= Bykert Gallery =

Bykert Gallery was a contemporary art gallery in New York City between 1966 and 1975, run by Klaus Kertess (1940 - 2016) and Jeff Byers who had been classmates at Yale College, class of 1958. The gallery originally was located at 15 West West 57th Street in Manhattan, (in the same space as the defunct Green Gallery that closed in 1965); it later moved to East 81st Street between Madison and Fifth Avenues. Among the artists who were represented at Bykert are Brice Marden, Chuck Close, Ralph Humphrey, David Novros, and Dorothea Rockburne.
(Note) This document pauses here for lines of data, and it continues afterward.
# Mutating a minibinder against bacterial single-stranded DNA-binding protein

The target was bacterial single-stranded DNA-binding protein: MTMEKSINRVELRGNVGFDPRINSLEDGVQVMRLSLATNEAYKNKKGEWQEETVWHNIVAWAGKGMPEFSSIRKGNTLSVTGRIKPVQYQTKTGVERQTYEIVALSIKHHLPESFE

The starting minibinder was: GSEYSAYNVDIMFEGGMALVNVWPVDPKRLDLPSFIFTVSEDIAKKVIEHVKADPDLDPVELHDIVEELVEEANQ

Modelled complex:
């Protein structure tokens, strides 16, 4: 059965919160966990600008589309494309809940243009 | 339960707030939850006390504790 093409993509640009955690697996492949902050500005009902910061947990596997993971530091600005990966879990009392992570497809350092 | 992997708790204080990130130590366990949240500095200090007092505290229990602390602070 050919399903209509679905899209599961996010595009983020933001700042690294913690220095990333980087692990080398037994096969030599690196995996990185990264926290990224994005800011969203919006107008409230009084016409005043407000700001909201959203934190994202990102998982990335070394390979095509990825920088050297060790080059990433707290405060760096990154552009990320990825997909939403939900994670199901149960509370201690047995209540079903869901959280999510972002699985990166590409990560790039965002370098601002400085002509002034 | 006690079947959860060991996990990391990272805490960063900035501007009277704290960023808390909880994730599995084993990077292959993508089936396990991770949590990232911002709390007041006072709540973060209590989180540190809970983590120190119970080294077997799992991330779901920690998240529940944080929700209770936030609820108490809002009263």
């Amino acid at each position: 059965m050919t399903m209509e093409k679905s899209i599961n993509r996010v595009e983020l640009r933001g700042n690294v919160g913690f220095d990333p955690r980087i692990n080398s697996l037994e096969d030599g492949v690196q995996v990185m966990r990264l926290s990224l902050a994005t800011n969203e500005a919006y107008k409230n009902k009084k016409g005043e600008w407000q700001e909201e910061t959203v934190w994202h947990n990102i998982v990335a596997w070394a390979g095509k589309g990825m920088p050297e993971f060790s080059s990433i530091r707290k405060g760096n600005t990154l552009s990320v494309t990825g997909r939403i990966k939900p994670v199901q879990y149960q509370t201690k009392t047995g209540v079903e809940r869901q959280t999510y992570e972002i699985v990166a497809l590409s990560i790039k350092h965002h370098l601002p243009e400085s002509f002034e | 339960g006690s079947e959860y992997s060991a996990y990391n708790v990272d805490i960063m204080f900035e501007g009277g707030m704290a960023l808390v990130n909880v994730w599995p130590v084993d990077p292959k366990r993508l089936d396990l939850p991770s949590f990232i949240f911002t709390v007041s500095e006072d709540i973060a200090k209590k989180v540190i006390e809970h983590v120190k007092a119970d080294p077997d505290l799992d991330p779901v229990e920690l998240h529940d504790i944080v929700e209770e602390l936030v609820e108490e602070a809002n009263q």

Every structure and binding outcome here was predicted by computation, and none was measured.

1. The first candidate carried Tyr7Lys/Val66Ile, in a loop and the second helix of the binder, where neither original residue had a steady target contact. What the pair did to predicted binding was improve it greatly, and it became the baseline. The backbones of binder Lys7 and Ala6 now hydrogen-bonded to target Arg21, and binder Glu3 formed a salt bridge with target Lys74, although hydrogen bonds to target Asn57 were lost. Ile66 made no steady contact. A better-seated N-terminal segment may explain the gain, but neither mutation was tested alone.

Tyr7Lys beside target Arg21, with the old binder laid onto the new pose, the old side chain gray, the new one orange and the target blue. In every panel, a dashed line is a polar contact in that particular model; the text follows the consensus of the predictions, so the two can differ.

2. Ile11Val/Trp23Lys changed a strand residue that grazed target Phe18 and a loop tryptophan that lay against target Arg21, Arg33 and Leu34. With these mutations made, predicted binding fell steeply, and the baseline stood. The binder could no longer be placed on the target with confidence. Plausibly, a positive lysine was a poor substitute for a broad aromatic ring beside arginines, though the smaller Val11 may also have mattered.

Artists who showed there with solo exhibitions or in group shows include Jared Bark, Bill Bollinger, Robert Duran, Richard Van Buren, Peter Gourfain, Alan Saret, Michael Goldberg, Ronnie Landfield, Gary Stephan, Deborah Remington, Bob Neuwirth, Paul Mogensen, Judy Rifka, Arleen Schloss, Alan Uglow, Barry Le Va, Thornton Willis, and Joe Zucker.

During the 1960s Lynda Benglis began her career by working for the Bykert Gallery as a secretary before launching her own successful artistic career; and during the 1970s Mary Boone began her career by working for the Bykert Gallery as a secretary before opening her own successful gallery.